→ **The task**
Which lines of the listing hold the string "RKVATSLLNDVVIKANAFQEPPPFKGGRISISYVVQVQSQIPTFVLKCNNPKFLHFSYARYIENEIRKAFGFDSVPITLYWQDKN"? Copy those lines.

(Beginning of Information provided)

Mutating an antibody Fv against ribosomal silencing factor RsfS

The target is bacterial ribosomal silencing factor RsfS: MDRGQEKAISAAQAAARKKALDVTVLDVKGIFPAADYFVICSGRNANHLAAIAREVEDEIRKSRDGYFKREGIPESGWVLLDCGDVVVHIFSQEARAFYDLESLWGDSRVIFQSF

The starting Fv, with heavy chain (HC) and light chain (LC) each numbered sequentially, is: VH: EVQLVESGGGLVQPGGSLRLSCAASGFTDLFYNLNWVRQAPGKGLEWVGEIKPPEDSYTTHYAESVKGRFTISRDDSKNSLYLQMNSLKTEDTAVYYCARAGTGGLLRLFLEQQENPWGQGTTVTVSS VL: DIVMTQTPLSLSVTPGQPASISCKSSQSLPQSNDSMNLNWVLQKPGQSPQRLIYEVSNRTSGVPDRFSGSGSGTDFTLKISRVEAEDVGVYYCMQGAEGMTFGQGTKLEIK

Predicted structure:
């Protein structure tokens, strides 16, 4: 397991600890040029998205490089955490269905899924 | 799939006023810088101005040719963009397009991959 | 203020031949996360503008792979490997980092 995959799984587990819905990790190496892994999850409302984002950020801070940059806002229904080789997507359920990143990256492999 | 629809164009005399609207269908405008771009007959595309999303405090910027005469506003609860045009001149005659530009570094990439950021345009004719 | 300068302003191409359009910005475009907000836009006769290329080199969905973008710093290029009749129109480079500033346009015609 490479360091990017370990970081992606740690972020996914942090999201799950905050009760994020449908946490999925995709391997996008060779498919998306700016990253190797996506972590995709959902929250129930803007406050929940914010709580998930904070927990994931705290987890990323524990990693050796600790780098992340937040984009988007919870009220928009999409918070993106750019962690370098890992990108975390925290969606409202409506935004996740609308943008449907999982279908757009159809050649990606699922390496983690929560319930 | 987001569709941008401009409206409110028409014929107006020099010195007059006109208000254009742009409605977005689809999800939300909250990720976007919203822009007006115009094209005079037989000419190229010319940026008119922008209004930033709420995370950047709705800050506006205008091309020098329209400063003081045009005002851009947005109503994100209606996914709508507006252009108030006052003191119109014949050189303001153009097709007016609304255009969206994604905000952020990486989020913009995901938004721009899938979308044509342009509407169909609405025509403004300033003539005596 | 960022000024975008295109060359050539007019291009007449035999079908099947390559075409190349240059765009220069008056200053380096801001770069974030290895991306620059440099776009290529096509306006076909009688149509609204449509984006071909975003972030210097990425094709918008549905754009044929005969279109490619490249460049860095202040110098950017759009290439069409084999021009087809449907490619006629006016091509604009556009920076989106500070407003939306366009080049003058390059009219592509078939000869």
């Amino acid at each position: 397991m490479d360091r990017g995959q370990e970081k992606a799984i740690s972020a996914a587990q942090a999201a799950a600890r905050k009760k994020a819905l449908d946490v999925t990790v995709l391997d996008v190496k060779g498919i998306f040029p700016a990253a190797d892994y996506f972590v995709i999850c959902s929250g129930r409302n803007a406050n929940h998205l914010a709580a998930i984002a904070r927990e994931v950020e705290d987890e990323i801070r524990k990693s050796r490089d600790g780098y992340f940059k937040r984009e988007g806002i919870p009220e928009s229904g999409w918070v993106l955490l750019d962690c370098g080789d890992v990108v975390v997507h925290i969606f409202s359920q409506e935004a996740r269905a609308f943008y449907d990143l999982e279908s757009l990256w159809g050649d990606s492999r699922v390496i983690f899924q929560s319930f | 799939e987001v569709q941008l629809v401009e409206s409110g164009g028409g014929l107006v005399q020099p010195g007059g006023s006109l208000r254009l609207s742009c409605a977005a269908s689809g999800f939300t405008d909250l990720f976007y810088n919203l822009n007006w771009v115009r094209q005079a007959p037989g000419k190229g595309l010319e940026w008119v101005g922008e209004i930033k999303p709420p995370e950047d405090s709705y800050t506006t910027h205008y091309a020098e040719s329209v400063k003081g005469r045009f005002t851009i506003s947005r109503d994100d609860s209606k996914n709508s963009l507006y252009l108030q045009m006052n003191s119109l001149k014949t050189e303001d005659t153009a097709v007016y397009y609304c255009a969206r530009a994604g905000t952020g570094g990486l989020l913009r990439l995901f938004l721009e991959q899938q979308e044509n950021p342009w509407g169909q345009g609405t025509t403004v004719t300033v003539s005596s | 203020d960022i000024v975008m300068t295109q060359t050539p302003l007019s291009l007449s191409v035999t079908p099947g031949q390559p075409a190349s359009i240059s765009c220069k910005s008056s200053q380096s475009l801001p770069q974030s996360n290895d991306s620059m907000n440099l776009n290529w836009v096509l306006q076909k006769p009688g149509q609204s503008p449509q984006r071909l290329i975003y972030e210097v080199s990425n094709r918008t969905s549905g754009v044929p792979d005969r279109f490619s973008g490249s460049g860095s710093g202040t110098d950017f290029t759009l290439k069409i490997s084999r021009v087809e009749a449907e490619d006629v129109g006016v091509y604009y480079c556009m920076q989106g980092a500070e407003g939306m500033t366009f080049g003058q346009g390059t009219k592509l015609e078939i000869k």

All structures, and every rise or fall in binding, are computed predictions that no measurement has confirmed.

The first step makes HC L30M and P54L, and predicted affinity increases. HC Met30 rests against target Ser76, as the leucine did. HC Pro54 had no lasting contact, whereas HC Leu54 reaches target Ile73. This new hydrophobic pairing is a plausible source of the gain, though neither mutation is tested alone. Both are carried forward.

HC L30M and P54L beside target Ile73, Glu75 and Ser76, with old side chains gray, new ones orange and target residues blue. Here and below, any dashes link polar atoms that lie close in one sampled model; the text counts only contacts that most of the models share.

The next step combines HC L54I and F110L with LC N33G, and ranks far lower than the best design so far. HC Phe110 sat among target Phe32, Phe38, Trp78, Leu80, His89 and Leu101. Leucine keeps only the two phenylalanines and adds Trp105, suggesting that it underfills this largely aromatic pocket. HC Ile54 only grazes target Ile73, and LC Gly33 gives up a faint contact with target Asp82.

(End of Information provided)
(Beginning of Information provided)

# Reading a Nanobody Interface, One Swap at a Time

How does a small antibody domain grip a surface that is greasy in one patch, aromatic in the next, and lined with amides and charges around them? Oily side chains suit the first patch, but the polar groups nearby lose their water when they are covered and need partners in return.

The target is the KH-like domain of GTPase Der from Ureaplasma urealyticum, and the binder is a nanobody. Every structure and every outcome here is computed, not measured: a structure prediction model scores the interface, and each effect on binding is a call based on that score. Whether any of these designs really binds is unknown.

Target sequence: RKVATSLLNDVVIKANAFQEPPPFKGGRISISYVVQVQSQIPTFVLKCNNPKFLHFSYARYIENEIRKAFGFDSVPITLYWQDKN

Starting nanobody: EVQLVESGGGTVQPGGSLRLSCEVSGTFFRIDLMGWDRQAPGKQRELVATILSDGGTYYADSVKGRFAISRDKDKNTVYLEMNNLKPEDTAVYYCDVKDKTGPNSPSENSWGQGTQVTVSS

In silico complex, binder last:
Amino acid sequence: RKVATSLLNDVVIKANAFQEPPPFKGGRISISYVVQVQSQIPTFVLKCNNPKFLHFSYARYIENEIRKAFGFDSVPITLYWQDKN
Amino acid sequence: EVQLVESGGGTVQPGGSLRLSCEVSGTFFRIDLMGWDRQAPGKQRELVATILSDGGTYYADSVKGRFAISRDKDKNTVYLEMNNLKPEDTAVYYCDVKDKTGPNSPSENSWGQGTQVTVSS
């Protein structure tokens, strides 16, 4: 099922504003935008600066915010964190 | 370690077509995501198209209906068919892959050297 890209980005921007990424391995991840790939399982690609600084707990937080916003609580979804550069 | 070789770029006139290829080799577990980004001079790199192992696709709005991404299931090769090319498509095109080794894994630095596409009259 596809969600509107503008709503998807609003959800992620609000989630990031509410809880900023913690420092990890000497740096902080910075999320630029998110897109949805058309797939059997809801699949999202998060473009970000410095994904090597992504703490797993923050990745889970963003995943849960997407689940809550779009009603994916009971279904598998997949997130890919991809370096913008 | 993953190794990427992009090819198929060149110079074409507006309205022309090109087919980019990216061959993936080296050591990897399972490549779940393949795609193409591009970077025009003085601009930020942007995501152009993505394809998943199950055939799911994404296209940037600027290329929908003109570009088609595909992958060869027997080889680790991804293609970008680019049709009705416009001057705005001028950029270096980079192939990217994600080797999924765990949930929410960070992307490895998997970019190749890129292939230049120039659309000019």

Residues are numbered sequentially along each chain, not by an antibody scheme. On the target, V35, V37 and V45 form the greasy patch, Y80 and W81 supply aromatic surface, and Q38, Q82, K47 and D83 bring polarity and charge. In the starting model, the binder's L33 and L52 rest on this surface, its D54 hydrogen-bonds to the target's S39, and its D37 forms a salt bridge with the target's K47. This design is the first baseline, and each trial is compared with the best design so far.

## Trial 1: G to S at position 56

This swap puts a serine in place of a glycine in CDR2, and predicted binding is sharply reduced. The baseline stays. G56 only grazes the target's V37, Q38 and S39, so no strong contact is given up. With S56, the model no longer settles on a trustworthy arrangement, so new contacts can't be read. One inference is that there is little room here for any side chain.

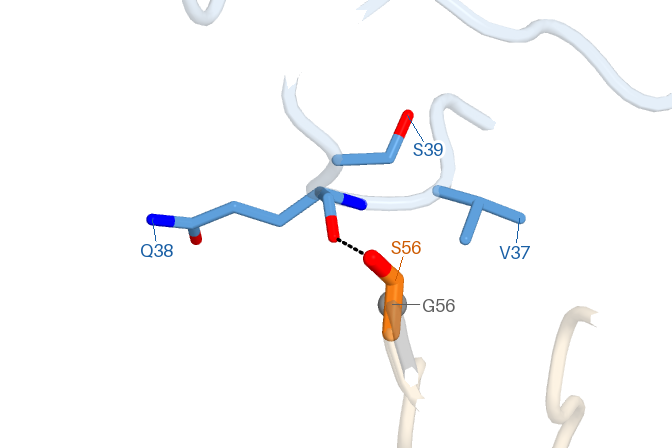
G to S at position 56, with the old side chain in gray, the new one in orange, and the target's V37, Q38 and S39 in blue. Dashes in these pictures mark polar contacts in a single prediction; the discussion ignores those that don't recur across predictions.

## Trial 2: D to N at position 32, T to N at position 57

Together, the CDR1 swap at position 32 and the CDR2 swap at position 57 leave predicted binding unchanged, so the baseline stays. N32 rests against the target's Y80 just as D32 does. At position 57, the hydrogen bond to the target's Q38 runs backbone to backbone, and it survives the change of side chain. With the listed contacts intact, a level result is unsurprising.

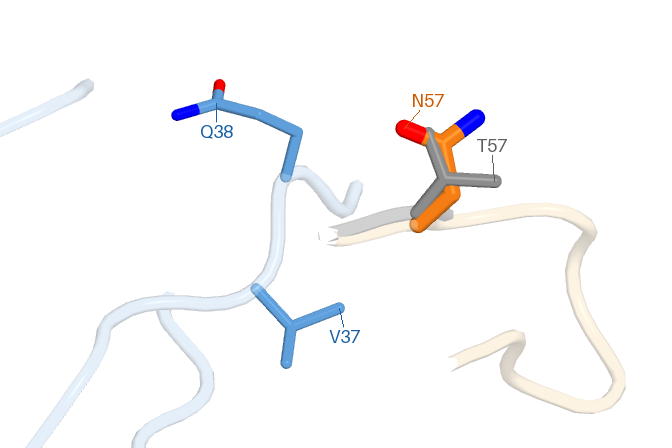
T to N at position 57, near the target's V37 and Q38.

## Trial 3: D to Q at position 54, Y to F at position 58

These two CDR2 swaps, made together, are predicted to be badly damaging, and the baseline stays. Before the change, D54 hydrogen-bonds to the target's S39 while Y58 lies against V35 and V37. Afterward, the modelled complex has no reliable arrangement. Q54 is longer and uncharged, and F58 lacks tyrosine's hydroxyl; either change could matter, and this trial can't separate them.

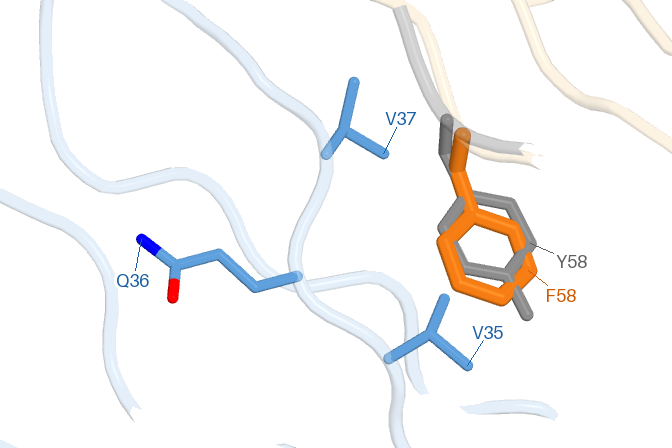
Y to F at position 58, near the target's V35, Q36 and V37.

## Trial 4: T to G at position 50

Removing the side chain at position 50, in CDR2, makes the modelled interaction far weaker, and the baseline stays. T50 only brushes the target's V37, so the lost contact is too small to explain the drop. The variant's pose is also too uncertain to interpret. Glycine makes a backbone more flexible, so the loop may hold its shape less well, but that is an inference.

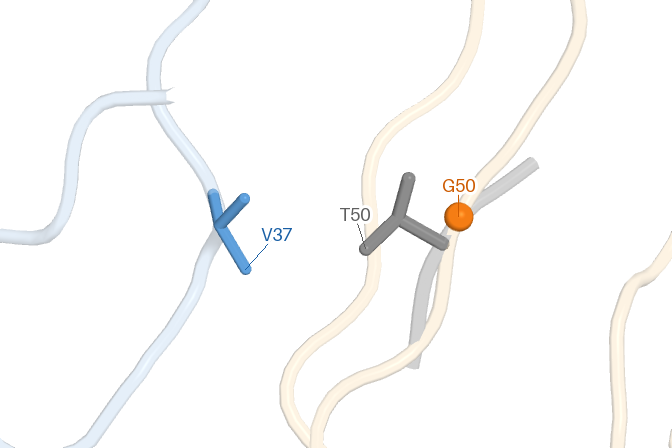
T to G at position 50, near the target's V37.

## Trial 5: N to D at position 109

(End of Information provided)
(Beginning of Information provided)

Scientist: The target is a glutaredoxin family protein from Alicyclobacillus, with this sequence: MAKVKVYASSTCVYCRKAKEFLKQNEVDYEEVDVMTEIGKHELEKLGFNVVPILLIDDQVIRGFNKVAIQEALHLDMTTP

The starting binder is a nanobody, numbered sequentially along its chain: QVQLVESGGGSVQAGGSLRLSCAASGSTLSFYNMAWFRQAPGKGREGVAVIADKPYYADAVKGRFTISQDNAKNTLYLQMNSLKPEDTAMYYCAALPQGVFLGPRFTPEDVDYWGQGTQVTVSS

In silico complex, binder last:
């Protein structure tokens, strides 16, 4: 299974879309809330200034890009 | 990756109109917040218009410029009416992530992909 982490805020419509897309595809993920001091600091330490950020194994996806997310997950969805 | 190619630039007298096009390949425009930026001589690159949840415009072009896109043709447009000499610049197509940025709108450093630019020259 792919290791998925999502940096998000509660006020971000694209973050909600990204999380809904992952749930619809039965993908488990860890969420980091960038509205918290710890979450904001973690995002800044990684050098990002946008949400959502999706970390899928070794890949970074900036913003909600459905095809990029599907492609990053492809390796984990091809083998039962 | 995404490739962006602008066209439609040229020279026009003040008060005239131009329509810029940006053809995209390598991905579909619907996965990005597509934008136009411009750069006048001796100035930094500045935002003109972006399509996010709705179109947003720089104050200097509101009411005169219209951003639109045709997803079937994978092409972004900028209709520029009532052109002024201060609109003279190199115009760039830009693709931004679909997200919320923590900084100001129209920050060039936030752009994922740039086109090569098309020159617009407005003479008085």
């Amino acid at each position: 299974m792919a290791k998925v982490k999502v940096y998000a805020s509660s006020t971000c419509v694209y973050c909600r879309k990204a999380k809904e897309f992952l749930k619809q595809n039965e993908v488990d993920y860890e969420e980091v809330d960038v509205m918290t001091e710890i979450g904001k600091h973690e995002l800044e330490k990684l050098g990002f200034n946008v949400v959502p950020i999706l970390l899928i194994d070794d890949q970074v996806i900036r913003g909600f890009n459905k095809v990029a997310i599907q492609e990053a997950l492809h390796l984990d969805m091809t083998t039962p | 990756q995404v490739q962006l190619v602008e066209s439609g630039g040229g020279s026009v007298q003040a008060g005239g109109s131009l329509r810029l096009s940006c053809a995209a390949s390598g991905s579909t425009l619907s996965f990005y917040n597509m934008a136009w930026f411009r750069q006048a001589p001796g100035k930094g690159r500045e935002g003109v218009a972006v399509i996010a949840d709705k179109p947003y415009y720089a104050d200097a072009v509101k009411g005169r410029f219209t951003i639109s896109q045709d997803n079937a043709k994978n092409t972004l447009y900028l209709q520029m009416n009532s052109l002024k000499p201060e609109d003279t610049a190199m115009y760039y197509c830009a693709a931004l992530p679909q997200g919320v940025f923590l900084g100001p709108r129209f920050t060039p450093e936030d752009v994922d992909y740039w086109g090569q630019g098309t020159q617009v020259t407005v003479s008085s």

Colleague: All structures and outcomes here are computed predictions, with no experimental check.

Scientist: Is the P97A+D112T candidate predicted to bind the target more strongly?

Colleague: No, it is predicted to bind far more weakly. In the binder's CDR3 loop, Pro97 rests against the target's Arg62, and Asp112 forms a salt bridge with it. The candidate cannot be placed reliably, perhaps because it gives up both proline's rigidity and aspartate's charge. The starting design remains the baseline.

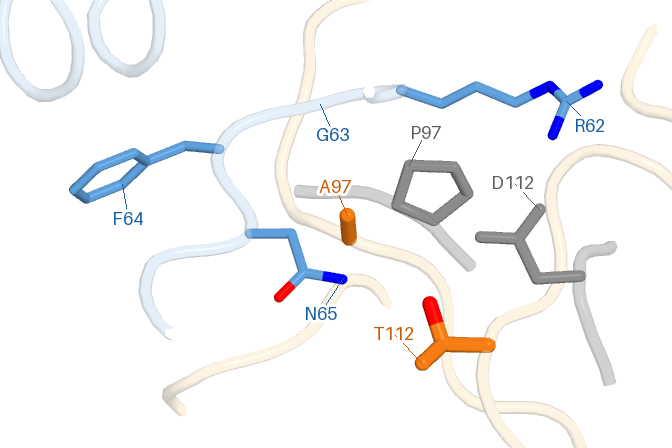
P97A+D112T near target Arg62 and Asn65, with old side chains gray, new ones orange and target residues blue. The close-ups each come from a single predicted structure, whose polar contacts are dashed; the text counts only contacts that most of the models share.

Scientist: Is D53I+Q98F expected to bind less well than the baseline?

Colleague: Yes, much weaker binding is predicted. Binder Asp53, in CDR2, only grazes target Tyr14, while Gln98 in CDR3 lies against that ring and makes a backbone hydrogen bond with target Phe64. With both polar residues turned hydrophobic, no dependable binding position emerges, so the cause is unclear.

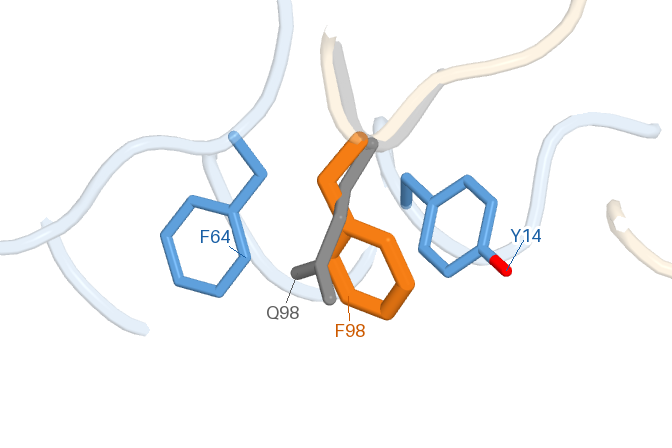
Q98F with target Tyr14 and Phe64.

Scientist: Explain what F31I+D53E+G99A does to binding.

(End of Information provided)

→ **Solution**
Target sequence: RKVATSLLNDVVIKANAFQEPPPFKGGRISISYVVQVQSQIPTFVLKCNNPKFLHFSYARYIENEIRKAFGFDSVPITLYWQDKN
Amino acid sequence: RKVATSLLNDVVIKANAFQEPPPFKGGRISISYVVQVQSQIPTFVLKCNNPKFLHFSYARYIENEIRKAFGFDSVPITLYWQDKN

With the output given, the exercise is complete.